> [TASK REQUIREMENTS]
The copy you return must match the listing word for word and carry no pictures.
↓↓↓
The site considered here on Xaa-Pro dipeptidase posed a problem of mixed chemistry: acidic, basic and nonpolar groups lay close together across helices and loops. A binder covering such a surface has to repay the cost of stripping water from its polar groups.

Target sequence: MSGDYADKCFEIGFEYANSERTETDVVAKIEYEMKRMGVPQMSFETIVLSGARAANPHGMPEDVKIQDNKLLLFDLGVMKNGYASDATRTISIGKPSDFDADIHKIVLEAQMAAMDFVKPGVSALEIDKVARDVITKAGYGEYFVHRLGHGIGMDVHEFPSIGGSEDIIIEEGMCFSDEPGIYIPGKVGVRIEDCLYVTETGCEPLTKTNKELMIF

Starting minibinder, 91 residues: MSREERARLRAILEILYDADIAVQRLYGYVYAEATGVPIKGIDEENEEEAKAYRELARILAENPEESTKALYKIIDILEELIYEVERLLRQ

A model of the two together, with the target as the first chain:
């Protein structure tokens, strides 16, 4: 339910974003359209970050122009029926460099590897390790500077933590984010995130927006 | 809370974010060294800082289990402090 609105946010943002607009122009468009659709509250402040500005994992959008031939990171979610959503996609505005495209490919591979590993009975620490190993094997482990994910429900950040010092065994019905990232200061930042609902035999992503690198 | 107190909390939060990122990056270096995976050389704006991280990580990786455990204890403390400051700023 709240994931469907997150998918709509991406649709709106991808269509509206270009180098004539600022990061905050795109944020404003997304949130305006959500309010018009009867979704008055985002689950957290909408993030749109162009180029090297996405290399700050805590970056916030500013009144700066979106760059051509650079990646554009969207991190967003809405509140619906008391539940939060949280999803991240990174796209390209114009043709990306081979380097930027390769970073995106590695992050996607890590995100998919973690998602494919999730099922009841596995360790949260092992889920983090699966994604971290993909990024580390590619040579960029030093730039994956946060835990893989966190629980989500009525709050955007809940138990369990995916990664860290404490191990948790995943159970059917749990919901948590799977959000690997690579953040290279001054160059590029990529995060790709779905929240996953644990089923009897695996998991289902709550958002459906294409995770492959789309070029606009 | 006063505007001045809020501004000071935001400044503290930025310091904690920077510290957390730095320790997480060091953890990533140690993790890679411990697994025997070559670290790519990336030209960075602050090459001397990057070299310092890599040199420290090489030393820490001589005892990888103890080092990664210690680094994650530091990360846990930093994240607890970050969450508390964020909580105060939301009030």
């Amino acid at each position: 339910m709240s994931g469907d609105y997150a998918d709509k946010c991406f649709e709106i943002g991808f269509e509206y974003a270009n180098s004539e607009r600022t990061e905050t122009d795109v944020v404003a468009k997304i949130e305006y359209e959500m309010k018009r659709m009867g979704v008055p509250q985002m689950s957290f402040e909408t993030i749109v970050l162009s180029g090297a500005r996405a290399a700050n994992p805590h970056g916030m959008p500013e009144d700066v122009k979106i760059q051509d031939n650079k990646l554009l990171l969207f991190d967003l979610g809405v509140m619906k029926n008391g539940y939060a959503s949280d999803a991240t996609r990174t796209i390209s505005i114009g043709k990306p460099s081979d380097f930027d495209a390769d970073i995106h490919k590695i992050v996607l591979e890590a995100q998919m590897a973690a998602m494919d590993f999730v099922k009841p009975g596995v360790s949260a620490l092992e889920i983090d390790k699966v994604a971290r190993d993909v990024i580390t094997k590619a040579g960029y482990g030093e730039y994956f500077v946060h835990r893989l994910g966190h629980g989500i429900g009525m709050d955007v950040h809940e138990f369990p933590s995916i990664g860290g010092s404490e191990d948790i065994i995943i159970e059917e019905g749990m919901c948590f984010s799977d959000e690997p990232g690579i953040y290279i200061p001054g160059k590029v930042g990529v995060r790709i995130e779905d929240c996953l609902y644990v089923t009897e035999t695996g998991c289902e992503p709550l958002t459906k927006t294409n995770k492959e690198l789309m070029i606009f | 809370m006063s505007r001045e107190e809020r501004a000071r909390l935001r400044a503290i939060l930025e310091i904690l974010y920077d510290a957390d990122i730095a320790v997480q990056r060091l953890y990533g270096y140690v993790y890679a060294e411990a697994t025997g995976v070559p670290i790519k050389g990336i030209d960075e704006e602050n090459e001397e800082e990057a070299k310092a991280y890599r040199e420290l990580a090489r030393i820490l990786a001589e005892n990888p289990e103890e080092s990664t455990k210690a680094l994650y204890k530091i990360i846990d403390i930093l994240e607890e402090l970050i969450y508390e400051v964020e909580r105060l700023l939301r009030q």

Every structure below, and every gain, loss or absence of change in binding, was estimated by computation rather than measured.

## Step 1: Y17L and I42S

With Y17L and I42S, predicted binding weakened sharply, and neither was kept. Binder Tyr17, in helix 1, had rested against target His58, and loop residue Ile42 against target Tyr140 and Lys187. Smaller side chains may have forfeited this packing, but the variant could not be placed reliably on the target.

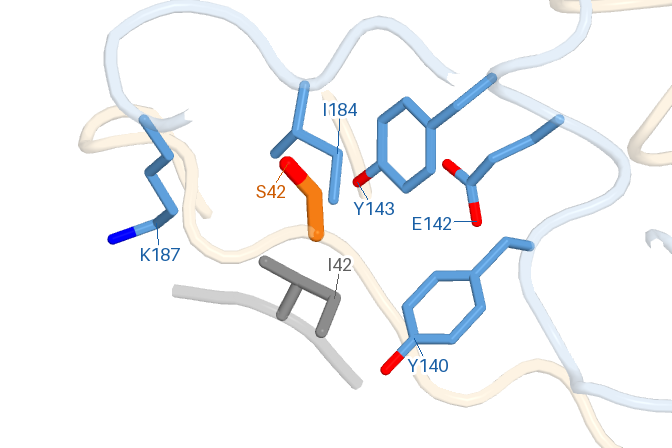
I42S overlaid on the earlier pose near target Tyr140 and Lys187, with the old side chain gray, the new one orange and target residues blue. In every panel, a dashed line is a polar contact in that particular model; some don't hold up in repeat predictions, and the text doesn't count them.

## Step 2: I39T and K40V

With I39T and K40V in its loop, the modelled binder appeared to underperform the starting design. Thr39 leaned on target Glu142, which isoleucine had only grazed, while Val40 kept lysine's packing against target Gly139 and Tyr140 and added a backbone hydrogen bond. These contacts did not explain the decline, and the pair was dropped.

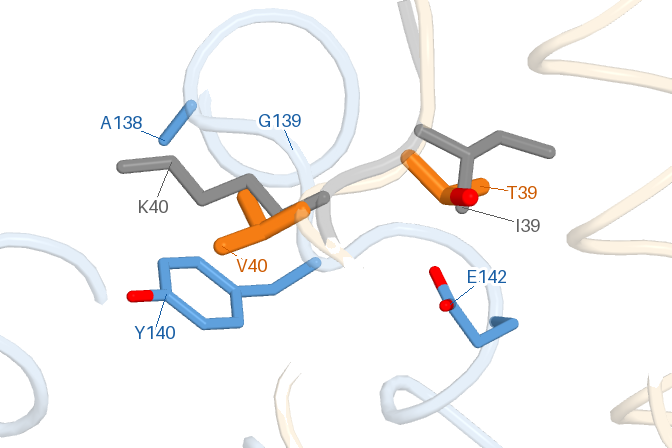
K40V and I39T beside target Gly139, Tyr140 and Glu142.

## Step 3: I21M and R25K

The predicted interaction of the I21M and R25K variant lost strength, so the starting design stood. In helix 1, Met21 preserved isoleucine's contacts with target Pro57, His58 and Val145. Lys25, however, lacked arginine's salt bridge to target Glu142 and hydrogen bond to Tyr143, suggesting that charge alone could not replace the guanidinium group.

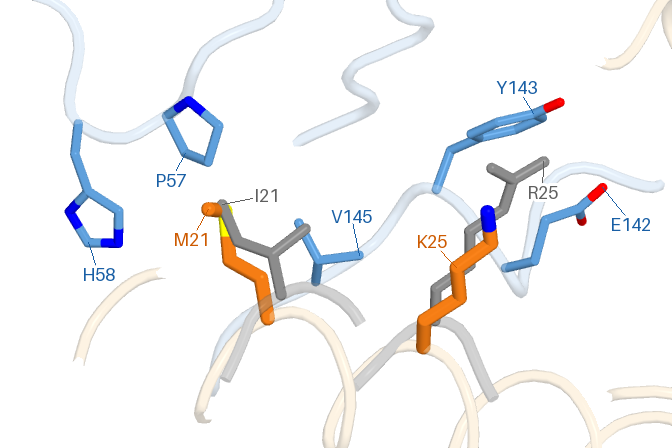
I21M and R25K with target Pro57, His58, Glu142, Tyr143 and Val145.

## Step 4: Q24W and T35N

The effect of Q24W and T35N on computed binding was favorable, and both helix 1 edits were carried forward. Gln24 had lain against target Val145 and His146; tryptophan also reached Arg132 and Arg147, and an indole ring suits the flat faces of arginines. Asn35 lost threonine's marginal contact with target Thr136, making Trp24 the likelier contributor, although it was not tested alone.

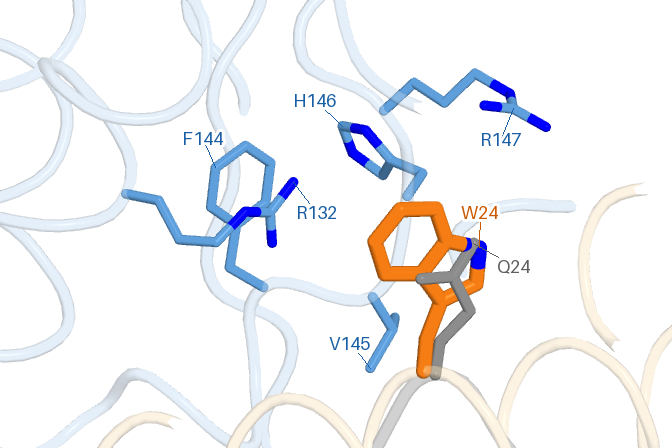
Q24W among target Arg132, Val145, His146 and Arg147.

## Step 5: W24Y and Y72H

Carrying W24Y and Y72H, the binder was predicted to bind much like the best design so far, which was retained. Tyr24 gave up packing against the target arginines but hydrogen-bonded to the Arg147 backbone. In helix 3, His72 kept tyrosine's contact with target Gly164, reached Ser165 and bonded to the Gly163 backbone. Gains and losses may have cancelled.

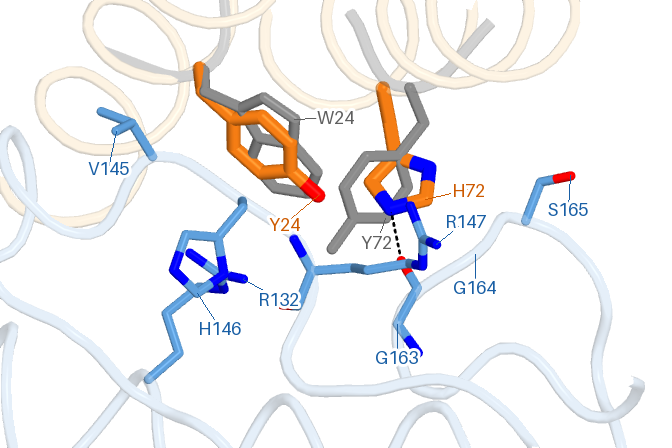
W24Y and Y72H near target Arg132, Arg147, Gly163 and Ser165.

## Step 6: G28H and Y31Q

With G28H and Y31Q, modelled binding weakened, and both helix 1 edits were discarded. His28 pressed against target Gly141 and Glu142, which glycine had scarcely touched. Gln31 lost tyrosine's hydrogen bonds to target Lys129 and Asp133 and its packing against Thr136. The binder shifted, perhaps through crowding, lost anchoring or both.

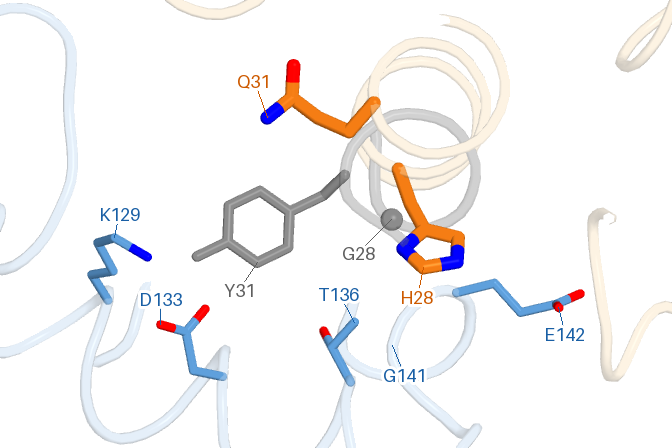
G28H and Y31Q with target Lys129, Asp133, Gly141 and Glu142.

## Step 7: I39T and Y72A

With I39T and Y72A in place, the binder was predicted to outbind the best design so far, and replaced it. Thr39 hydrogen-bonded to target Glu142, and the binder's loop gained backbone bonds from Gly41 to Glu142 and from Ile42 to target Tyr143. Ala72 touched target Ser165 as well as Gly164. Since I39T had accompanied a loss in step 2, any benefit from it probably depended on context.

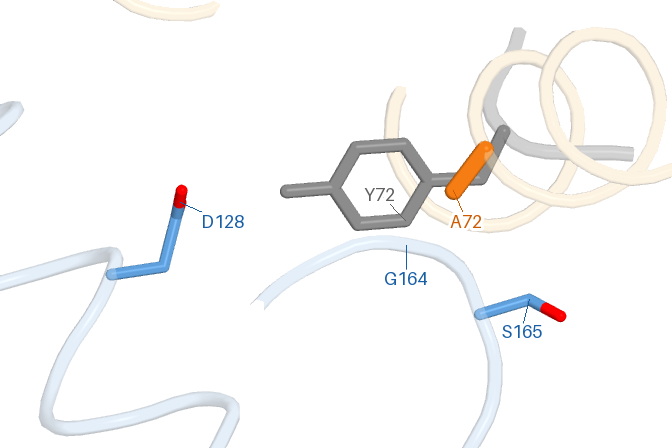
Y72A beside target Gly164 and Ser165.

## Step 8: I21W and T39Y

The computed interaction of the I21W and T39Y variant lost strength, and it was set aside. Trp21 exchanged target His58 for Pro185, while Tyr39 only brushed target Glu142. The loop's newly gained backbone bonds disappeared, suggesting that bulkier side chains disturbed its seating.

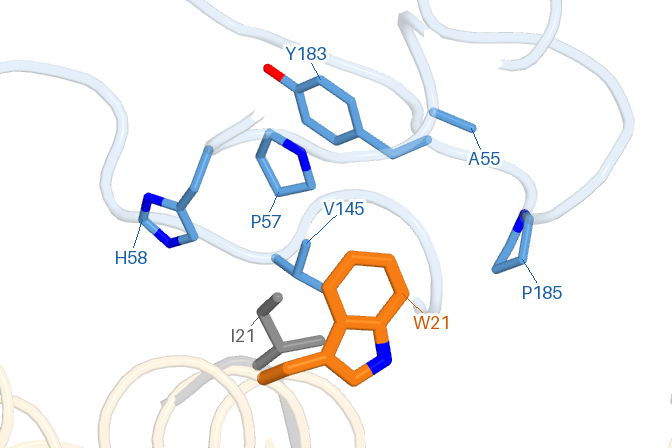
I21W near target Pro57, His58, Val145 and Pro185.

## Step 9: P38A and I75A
↑↑↑
> [ANSWER TO THE PROBLEM]
The site considered here on Xaa-Pro dipeptidase posed a problem of mixed chemistry: acidic, basic and nonpolar groups lay close together across helices and loops. A binder covering such a surface has to repay the cost of stripping water from its polar groups.

Target sequence: MSGDYADKCFEIGFEYANSERTETDVVAKIEYEMKRMGVPQMSFETIVLSGARAANPHGMPEDVKIQDNKLLLFDLGVMKNGYASDATRTISIGKPSDFDADIHKIVLEAQMAAMDFVKPGVSALEIDKVARDVITKAGYGEYFVHRLGHGIGMDVHEFPSIGGSEDIIIEEGMCFSDEPGIYIPGKVGVRIEDCLYVTETGCEPLTKTNKELMIF

Starting minibinder, 91 residues: MSREERARLRAILEILYDADIAVQRLYGYVYAEATGVPIKGIDEENEEEAKAYRELARILAENPEESTKALYKIIDILEELIYEVERLLRQ

A model of the two together, with the target as the first chain:
């Protein structure tokens, strides 16, 4: 339910974003359209970050122009029926460099590897390790500077933590984010995130927006 | 809370974010060294800082289990402090 609105946010943002607009122009468009659709509250402040500005994992959008031939990171979610959503996609505005495209490919591979590993009975620490190993094997482990994910429900950040010092065994019905990232200061930042609902035999992503690198 | 107190909390939060990122990056270096995976050389704006991280990580990786455990204890403390400051700023 709240994931469907997150998918709509991406649709709106991808269509509206270009180098004539600022990061905050795109944020404003997304949130305006959500309010018009009867979704008055985002689950957290909408993030749109162009180029090297996405290399700050805590970056916030500013009144700066979106760059051509650079990646554009969207991190967003809405509140619906008391539940939060949280999803991240990174796209390209114009043709990306081979380097930027390769970073995106590695992050996607890590995100998919973690998602494919999730099922009841596995360790949260092992889920983090699966994604971290993909990024580390590619040579960029030093730039994956946060835990893989966190629980989500009525709050955007809940138990369990995916990664860290404490191990948790995943159970059917749990919901948590799977959000690997690579953040290279001054160059590029990529995060790709779905929240996953644990089923009897695996998991289902709550958002459906294409995770492959789309070029606009 | 006063505007001045809020501004000071935001400044503290930025310091904690920077510290957390730095320790997480060091953890990533140690993790890679411990697994025997070559670290790519990336030209960075602050090459001397990057070299310092890599040199420290090489030393820490001589005892990888103890080092990664210690680094994650530091990360846990930093994240607890970050969450508390964020909580105060939301009030």
């Amino acid at each position: 339910m709240s994931g469907d609105y997150a998918d709509k946010c991406f649709e709106i943002g991808f269509e509206y974003a270009n180098s004539e607009r600022t990061e905050t122009d795109v944020v404003a468009k997304i949130e305006y359209e959500m309010k018009r659709m009867g979704v008055p509250q985002m689950s957290f402040e909408t993030i749109v970050l162009s180029g090297a500005r996405a290399a700050n994992p805590h970056g916030m959008p500013e009144d700066v122009k979106i760059q051509d031939n650079k990646l554009l990171l969207f991190d967003l979610g809405v509140m619906k029926n008391g539940y939060a959503s949280d999803a991240t996609r990174t796209i390209s505005i114009g043709k990306p460099s081979d380097f930027d495209a390769d970073i995106h490919k590695i992050v996607l591979e890590a995100q998919m590897a973690a998602m494919d590993f999730v099922k009841p009975g596995v360790s949260a620490l092992e889920i983090d390790k699966v994604a971290r190993d993909v990024i580390t094997k590619a040579g960029y482990g030093e730039y994956f500077v946060h835990r893989l994910g966190h629980g989500i429900g009525m709050d955007v950040h809940e138990f369990p933590s995916i990664g860290g010092s404490e191990d948790i065994i995943i159970e059917e019905g749990m919901c948590f984010s799977d959000e690997p990232g690579i953040y290279i200061p001054g160059k590029v930042g990529v995060r790709i995130e779905d929240c996953l609902y644990v089923t009897e035999t695996g998991c289902e992503p709550l958002t459906k927006t294409n995770k492959e690198l789309m070029i606009f | 809370m006063s505007r001045e107190e809020r501004a000071r909390l935001r400044a503290i939060l930025e310091i904690l974010y920077d510290a957390d990122i730095a320790v997480q990056r060091l953890y990533g270096y140690v993790y890679a060294e411990a697994t025997g995976v070559p670290i790519k050389g990336i030209d960075e704006e602050n090459e001397e800082e990057a070299k310092a991280y890599r040199e420290l990580a090489r030393i820490l990786a001589e005892n990888p289990e103890e080092s990664t455990k210690a680094l994650y204890k530091i990360i846990d403390i930093l994240e607890e402090l970050i969450y508390e400051v964020e909580r105060l700023l939301r009030q």

Every structure below, and every gain, loss or absence of change in binding, was estimated by computation rather than measured.

## Step 1: Y17L and I42S

With Y17L and I42S, predicted binding weakened sharply, and neither was kept. Binder Tyr17, in helix 1, had rested against target His58, and loop residue Ile42 against target Tyr140 and Lys187. Smaller side chains may have forfeited this packing, but the variant could not be placed reliably on the target.

I42S overlaid on the earlier pose near target Tyr140 and Lys187, with the old side chain gray, the new one orange and target residues blue. In every panel, a dashed line is a polar contact in that particular model; some don't hold up in repeat predictions, and the text doesn't count them.

## Step 2: I39T and K40V

With I39T and K40V in its loop, the modelled binder appeared to underperform the starting design. Thr39 leaned on target Glu142, which isoleucine had only grazed, while Val40 kept lysine's packing against target Gly139 and Tyr140 and added a backbone hydrogen bond. These contacts did not explain the decline, and the pair was dropped.

K40V and I39T beside target Gly139, Tyr140 and Glu142.

## Step 3: I21M and R25K

The predicted interaction of the I21M and R25K variant lost strength, so the starting design stood. In helix 1, Met21 preserved isoleucine's contacts with target Pro57, His58 and Val145. Lys25, however, lacked arginine's salt bridge to target Glu142 and hydrogen bond to Tyr143, suggesting that charge alone could not replace the guanidinium group.

I21M and R25K with target Pro57, His58, Glu142, Tyr143 and Val145.

## Step 4: Q24W and T35N

The effect of Q24W and T35N on computed binding was favorable, and both helix 1 edits were carried forward. Gln24 had lain against target Val145 and His146; tryptophan also reached Arg132 and Arg147, and an indole ring suits the flat faces of arginines. Asn35 lost threonine's marginal contact with target Thr136, making Trp24 the likelier contributor, although it was not tested alone.

Q24W among target Arg132, Val145, His146 and Arg147.

## Step 5: W24Y and Y72H

Carrying W24Y and Y72H, the binder was predicted to bind much like the best design so far, which was retained. Tyr24 gave up packing against the target arginines but hydrogen-bonded to the Arg147 backbone. In helix 3, His72 kept tyrosine's contact with target Gly164, reached Ser165 and bonded to the Gly163 backbone. Gains and losses may have cancelled.

W24Y and Y72H near target Arg132, Arg147, Gly163 and Ser165.

## Step 6: G28H and Y31Q

With G28H and Y31Q, modelled binding weakened, and both helix 1 edits were discarded. His28 pressed against target Gly141 and Glu142, which glycine had scarcely touched. Gln31 lost tyrosine's hydrogen bonds to target Lys129 and Asp133 and its packing against Thr136. The binder shifted, perhaps through crowding, lost anchoring or both.

G28H and Y31Q with target Lys129, Asp133, Gly141 and Glu142.

## Step 7: I39T and Y72A

With I39T and Y72A in place, the binder was predicted to outbind the best design so far, and replaced it. Thr39 hydrogen-bonded to target Glu142, and the binder's loop gained backbone bonds from Gly41 to Glu142 and from Ile42 to target Tyr143. Ala72 touched target Ser165 as well as Gly164. Since I39T had accompanied a loss in step 2, any benefit from it probably depended on context.

Y72A beside target Gly164 and Ser165.

## Step 8: I21W and T39Y

The computed interaction of the I21W and T39Y variant lost strength, and it was set aside. Trp21 exchanged target His58 for Pro185, while Tyr39 only brushed target Glu142. The loop's newly gained backbone bonds disappeared, suggesting that bulkier side chains disturbed its seating.

I21W near target Pro57, His58, Val145 and Pro185.

## Step 9: P38A and I75A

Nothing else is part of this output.